DATA RECORDS -
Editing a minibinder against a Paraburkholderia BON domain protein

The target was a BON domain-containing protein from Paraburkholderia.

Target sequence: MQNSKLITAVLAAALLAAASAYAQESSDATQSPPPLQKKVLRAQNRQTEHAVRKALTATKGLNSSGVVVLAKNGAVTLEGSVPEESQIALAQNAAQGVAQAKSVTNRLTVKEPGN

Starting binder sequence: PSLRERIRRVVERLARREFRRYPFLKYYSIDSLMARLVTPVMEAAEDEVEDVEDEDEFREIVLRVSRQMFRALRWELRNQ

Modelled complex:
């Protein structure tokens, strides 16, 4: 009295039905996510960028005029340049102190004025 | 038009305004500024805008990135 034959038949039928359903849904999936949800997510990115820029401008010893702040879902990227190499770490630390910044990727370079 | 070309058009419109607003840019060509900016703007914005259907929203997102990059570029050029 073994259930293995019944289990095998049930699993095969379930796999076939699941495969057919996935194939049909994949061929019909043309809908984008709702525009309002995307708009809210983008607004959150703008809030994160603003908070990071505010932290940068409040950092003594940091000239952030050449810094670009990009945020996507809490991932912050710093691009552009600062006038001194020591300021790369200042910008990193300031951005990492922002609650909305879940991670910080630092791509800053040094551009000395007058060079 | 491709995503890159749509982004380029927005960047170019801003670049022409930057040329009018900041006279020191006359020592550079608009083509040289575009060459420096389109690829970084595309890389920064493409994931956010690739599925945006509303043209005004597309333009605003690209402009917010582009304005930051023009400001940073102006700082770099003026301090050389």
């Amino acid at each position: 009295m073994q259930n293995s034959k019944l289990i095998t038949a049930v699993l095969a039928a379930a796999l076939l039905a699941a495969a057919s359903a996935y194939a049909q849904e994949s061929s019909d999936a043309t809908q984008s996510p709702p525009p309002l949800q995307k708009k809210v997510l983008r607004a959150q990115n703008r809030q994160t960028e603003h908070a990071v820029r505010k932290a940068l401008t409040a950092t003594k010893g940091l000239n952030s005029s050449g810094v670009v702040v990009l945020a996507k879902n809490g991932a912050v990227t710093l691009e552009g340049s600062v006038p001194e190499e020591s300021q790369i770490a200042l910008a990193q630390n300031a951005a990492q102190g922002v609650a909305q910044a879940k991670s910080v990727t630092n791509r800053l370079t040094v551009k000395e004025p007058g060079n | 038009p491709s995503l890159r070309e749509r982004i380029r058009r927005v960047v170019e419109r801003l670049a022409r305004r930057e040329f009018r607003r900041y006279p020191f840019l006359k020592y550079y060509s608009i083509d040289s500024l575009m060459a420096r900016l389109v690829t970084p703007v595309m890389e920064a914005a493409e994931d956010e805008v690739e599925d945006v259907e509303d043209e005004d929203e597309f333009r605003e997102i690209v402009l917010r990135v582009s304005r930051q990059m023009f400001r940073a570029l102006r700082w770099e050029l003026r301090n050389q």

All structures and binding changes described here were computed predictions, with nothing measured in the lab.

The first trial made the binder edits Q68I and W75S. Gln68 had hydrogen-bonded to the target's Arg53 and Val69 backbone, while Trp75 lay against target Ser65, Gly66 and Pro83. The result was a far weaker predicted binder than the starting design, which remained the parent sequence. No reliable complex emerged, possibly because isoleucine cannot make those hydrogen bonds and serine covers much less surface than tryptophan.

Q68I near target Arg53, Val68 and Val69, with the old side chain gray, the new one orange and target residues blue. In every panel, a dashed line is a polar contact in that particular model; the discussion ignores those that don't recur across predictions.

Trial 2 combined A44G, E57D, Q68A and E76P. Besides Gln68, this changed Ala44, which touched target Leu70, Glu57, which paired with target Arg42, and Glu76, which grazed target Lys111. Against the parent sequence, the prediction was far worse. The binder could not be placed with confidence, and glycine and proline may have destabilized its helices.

* * *

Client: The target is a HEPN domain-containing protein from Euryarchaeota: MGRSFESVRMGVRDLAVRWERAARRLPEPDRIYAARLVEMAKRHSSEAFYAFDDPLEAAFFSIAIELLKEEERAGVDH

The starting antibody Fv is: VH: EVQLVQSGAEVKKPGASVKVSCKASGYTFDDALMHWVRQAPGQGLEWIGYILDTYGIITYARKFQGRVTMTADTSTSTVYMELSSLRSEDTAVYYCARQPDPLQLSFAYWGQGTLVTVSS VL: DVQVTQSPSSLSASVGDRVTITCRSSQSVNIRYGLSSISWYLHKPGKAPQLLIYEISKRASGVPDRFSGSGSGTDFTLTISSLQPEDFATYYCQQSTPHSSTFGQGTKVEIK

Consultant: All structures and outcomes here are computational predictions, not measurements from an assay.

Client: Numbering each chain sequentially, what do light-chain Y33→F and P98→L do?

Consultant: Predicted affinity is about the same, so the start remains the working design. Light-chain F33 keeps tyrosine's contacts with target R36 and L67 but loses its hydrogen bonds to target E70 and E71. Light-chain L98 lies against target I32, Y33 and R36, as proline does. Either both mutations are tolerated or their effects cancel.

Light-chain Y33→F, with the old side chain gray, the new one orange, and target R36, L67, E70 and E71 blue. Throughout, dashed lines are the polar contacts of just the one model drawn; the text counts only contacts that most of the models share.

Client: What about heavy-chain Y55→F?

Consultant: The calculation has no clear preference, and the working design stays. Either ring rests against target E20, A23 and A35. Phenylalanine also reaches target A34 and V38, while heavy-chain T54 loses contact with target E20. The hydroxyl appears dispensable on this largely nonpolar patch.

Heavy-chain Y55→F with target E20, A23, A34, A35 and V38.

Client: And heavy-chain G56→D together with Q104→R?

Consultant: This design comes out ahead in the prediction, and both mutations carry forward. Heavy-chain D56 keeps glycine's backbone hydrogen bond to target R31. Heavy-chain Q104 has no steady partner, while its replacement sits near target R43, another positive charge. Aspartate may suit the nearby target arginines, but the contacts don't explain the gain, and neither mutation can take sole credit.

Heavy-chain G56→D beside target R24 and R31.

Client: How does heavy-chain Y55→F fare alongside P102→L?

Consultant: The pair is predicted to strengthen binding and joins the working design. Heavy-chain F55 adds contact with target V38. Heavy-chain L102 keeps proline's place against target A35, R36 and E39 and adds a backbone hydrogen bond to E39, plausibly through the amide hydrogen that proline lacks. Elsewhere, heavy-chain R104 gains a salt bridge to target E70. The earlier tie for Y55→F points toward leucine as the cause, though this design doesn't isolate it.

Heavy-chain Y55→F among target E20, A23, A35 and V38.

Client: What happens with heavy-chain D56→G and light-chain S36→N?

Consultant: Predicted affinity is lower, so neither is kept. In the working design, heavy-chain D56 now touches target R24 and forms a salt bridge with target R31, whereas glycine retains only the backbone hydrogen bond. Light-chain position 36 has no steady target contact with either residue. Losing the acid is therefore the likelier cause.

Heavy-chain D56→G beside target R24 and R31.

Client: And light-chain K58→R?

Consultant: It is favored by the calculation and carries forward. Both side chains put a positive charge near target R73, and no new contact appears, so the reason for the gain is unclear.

WORK TO BE COMPLETED -
Retype the records above, but only those lines that fall between the line containing "Heavy-chain Y55→F with" and the line containing "Client: And heavy-chain", with both of those lines included, exactly as written.

EXPECTED ANSWER -
Heavy-chain Y55→F with target E20, A23, A34, A35 and V38.

Client: And heavy-chain G56→D together with Q104→R?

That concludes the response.